## THE TASK
Could you reproduce, from the records below, everything from the line with "E55→V overlaid on" down to the line with "K18→R with target T65, D66, S67, M68 and G69.", keeping both of those lines and changing nothing?

## INPUT DATA
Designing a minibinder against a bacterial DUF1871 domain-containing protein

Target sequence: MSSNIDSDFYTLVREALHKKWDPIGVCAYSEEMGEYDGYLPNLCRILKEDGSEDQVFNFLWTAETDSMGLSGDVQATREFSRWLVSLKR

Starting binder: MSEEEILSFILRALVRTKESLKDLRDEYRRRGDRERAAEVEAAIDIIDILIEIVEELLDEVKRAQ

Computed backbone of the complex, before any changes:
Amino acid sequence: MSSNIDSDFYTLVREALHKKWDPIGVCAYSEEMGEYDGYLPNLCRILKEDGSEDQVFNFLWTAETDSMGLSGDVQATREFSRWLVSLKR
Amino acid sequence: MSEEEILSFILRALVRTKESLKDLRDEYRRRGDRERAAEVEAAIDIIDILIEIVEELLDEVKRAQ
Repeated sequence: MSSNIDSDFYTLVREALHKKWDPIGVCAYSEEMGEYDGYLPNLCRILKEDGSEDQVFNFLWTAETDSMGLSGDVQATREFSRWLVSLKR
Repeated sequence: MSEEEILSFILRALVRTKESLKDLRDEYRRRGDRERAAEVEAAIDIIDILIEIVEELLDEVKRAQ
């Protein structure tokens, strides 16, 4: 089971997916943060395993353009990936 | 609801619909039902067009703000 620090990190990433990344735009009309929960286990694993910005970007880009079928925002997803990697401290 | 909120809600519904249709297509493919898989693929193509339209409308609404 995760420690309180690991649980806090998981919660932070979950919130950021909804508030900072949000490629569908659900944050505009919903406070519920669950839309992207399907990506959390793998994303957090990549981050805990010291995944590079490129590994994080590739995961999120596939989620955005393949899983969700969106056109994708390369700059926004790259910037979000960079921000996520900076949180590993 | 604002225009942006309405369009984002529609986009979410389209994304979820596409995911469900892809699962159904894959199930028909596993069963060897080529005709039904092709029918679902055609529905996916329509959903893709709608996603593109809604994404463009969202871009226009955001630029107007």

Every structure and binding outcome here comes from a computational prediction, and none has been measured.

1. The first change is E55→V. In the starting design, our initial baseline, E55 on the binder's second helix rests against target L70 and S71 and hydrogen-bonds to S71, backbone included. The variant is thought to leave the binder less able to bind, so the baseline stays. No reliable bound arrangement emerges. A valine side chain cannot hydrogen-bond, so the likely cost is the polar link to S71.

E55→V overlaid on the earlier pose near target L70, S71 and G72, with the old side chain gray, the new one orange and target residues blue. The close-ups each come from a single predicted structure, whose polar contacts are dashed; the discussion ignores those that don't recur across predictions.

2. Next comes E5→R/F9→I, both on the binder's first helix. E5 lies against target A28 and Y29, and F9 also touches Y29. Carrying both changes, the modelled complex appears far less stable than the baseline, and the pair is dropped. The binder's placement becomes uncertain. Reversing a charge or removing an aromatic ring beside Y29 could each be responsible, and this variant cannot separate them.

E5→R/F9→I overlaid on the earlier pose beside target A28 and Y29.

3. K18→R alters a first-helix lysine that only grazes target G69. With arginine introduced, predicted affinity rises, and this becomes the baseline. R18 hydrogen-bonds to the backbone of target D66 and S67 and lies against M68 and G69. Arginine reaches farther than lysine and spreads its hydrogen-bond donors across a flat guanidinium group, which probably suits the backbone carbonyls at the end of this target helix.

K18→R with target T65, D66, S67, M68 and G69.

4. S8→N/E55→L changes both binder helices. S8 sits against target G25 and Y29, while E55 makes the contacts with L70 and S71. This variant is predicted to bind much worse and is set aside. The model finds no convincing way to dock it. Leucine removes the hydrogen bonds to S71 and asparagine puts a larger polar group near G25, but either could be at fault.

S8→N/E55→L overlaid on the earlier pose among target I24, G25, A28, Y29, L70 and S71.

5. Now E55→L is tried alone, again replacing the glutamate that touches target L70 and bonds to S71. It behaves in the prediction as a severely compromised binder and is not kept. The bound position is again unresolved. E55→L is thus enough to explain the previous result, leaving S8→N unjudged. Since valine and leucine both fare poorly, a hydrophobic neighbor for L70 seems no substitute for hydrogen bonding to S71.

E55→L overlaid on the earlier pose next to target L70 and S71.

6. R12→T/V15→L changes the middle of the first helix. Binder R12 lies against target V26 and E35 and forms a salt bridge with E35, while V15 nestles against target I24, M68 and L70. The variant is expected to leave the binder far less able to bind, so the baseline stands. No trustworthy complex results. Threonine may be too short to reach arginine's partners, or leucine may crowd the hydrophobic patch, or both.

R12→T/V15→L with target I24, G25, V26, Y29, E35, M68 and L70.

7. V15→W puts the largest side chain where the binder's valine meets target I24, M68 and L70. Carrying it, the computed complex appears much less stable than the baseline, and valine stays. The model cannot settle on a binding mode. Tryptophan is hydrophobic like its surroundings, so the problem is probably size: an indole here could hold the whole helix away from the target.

---

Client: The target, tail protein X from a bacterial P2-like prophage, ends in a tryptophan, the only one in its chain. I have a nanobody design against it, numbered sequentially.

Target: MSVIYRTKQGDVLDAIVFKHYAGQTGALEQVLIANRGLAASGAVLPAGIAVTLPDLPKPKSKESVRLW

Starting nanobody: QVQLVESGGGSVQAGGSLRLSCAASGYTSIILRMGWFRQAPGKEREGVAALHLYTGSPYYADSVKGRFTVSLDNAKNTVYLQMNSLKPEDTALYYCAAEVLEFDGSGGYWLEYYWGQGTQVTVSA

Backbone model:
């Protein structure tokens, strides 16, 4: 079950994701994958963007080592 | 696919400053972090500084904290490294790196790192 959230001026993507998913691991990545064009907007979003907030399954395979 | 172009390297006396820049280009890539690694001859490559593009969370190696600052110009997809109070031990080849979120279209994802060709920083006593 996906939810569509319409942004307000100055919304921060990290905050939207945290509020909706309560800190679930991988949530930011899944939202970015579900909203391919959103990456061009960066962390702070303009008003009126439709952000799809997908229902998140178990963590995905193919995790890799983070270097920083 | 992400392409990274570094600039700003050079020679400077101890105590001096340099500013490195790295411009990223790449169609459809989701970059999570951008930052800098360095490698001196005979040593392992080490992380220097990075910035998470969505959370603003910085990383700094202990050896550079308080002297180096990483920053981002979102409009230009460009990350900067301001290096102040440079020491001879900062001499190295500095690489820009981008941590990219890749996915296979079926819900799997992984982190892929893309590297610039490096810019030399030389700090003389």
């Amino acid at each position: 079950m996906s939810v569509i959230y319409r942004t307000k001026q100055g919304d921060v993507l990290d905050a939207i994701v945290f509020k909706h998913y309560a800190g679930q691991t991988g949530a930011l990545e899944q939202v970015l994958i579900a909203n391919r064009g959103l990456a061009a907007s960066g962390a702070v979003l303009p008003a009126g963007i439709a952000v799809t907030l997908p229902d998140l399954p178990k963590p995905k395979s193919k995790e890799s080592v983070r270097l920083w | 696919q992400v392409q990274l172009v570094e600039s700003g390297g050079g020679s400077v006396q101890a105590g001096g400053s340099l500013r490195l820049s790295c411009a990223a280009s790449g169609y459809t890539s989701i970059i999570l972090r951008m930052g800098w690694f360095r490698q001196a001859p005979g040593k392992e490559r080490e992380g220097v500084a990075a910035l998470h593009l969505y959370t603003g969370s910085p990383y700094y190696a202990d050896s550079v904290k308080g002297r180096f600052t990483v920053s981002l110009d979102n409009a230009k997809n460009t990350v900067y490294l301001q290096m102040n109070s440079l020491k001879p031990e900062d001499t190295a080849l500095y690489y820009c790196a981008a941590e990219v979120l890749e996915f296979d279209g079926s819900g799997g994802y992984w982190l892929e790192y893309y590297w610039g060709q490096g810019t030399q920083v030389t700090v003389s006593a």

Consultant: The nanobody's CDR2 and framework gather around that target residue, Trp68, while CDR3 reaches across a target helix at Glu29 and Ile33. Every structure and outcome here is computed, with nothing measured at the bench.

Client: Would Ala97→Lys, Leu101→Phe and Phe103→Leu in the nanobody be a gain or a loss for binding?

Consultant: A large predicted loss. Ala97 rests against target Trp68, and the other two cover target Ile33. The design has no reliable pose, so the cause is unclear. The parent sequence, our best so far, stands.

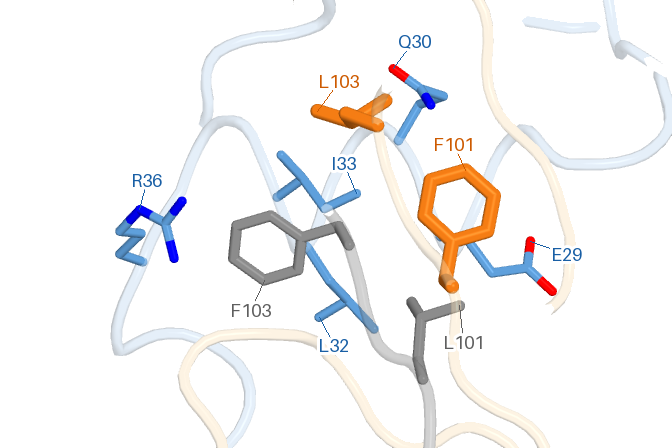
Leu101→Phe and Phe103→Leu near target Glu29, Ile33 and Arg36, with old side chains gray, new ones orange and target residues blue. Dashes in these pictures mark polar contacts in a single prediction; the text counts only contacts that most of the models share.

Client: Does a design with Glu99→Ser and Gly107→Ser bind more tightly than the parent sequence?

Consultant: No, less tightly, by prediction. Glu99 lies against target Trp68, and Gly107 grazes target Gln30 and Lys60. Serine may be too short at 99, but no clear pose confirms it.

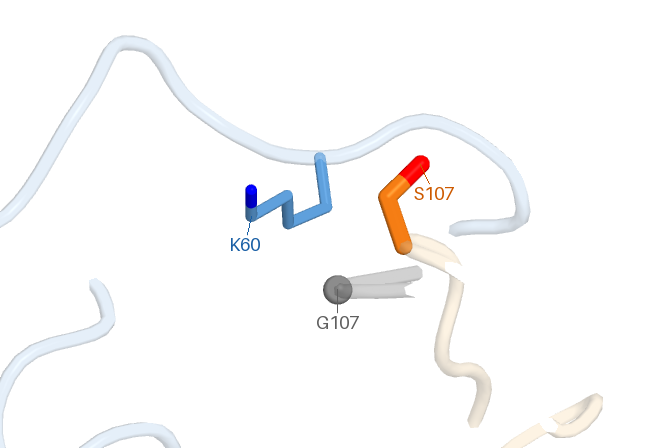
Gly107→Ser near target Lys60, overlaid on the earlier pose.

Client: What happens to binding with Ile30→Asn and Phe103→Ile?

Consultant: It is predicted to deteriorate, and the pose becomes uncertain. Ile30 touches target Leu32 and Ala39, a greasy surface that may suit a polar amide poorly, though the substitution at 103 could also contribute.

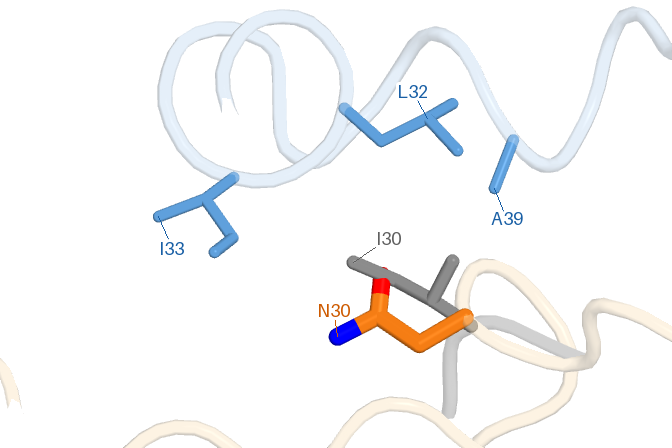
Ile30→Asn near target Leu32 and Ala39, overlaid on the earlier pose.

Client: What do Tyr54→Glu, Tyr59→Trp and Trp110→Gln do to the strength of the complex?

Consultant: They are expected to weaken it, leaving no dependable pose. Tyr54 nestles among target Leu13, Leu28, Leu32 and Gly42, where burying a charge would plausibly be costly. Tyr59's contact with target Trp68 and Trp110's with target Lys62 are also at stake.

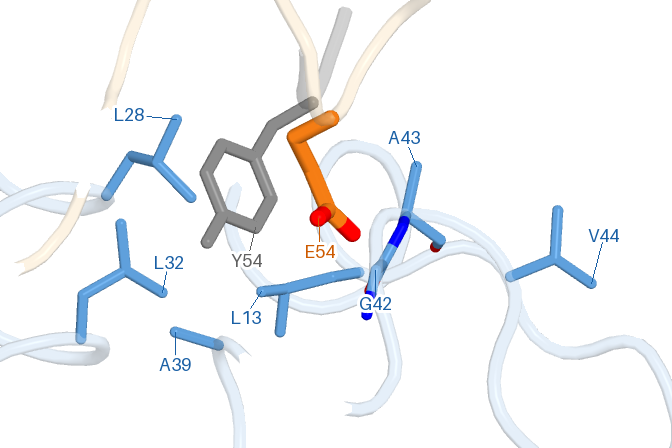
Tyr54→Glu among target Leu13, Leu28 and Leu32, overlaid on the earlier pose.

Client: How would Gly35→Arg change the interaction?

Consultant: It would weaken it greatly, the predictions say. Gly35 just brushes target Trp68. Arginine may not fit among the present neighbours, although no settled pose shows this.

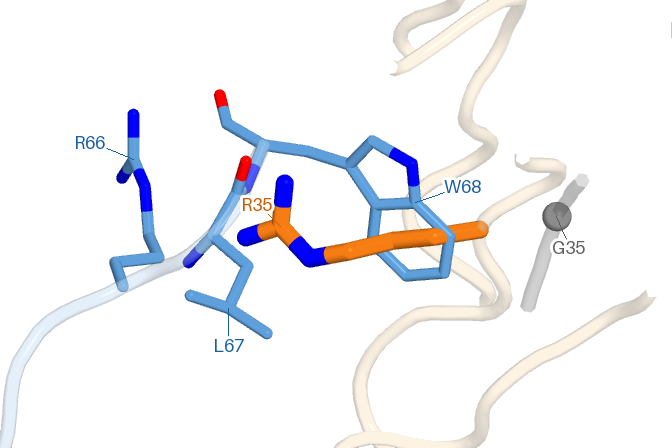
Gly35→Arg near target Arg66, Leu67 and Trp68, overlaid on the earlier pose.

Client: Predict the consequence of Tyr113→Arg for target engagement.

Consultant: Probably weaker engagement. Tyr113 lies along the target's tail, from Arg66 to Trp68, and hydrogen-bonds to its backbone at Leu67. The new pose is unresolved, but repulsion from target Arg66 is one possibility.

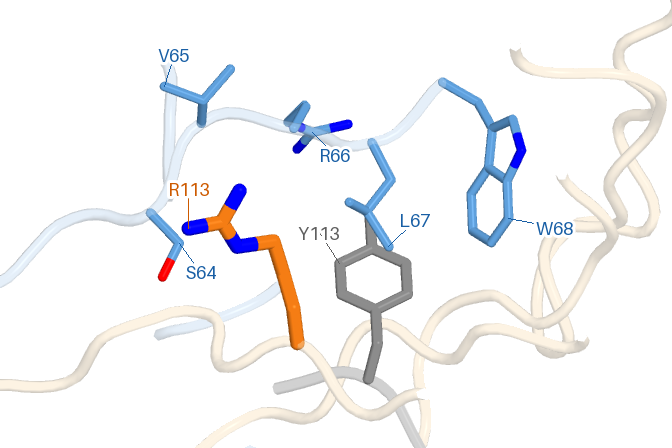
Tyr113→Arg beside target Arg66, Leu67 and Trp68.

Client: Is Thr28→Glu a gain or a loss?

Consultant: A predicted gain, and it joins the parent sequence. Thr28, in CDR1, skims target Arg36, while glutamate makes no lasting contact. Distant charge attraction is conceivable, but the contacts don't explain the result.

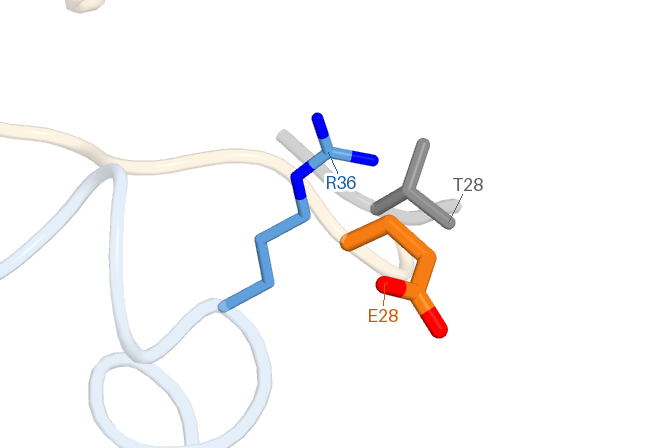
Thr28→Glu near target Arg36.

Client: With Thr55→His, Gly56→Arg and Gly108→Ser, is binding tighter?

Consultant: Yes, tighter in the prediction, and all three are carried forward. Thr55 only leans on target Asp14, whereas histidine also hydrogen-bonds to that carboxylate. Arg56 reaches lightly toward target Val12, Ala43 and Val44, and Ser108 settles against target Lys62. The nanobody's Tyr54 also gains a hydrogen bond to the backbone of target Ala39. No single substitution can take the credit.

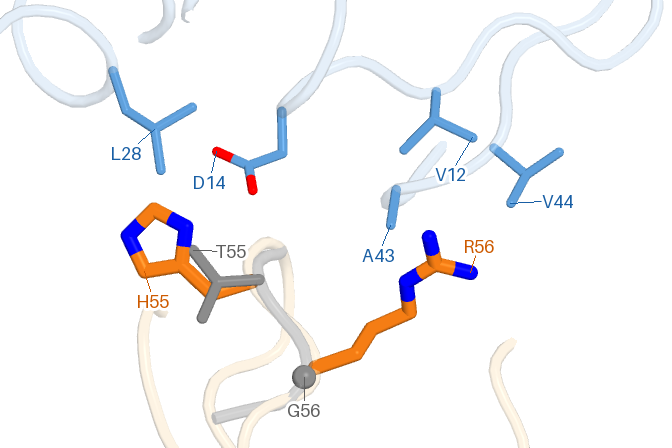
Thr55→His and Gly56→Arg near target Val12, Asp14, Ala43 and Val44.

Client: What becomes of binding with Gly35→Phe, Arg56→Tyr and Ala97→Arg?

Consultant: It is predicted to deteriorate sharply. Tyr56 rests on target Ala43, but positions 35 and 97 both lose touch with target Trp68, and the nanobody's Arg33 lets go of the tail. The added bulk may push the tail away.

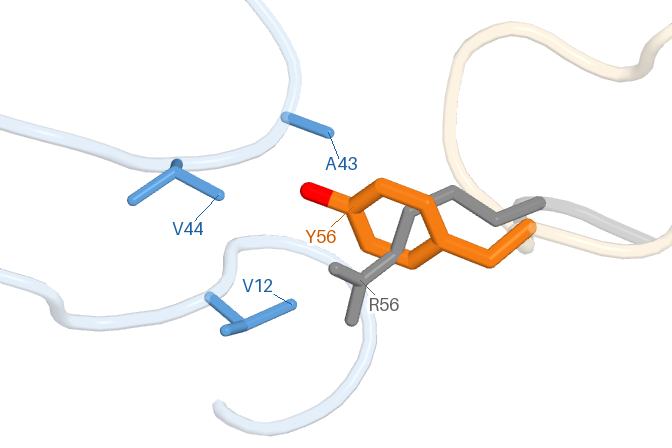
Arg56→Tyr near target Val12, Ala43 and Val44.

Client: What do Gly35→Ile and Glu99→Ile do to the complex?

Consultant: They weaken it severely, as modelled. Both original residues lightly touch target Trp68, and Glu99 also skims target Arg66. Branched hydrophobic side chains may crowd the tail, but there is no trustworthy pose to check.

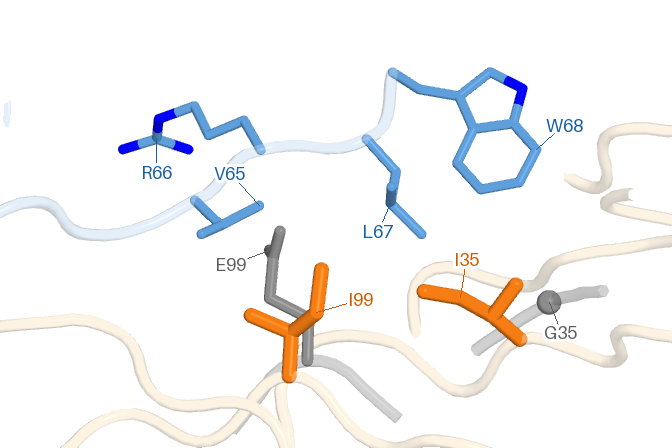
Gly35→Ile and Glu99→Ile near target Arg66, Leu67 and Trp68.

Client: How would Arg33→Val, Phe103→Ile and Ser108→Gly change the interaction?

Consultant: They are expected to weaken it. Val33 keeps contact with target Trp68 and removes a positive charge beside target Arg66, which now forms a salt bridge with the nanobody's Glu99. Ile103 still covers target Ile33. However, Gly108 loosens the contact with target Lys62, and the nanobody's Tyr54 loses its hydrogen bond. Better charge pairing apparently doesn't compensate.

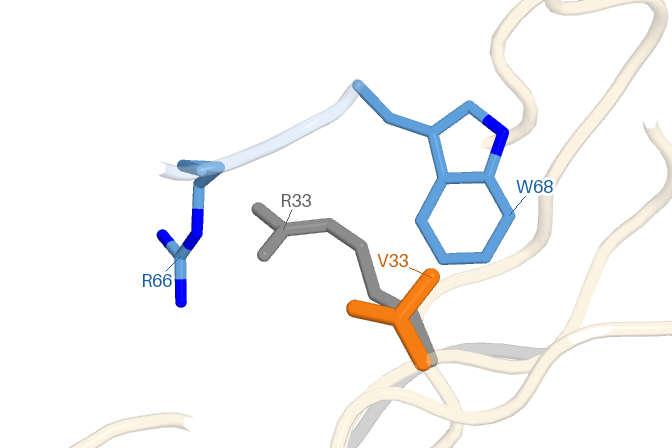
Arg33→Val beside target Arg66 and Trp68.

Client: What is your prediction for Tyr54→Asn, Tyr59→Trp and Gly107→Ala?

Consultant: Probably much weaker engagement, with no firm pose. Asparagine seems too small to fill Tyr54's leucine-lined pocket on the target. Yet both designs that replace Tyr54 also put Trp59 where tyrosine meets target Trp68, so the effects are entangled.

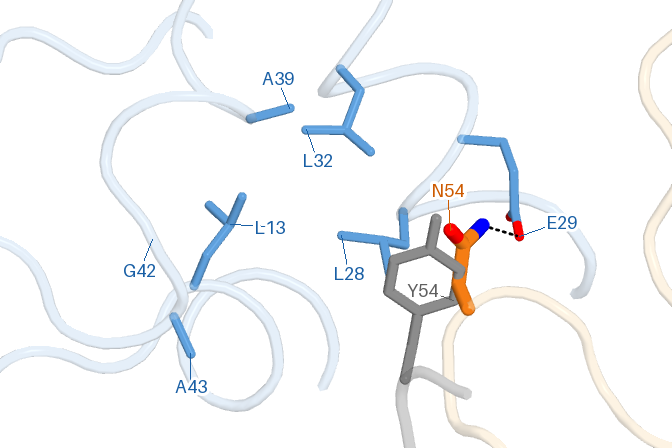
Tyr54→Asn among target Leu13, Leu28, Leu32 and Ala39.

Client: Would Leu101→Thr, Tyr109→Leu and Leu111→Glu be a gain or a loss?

## RESPONSE AREA
E55→V overlaid on the earlier pose near target L70, S71 and G72, with the old side chain gray, the new one orange and target residues blue. The close-ups each come from a single predicted structure, whose polar contacts are dashed; the discussion ignores those that don't recur across predictions.

2. Next comes E5→R/F9→I, both on the binder's first helix. E5 lies against target A28 and Y29, and F9 also touches Y29. Carrying both changes, the modelled complex appears far less stable than the baseline, and the pair is dropped. The binder's placement becomes uncertain. Reversing a charge or removing an aromatic ring beside Y29 could each be responsible, and this variant cannot separate them.

E5→R/F9→I overlaid on the earlier pose beside target A28 and Y29.

3. K18→R alters a first-helix lysine that only grazes target G69. With arginine introduced, predicted affinity rises, and this becomes the baseline. R18 hydrogen-bonds to the backbone of target D66 and S67 and lies against M68 and G69. Arginine reaches farther than lysine and spreads its hydrogen-bond donors across a flat guanidinium group, which probably suits the backbone carbonyls at the end of this target helix.

K18→R with target T65, D66, S67, M68 and G69.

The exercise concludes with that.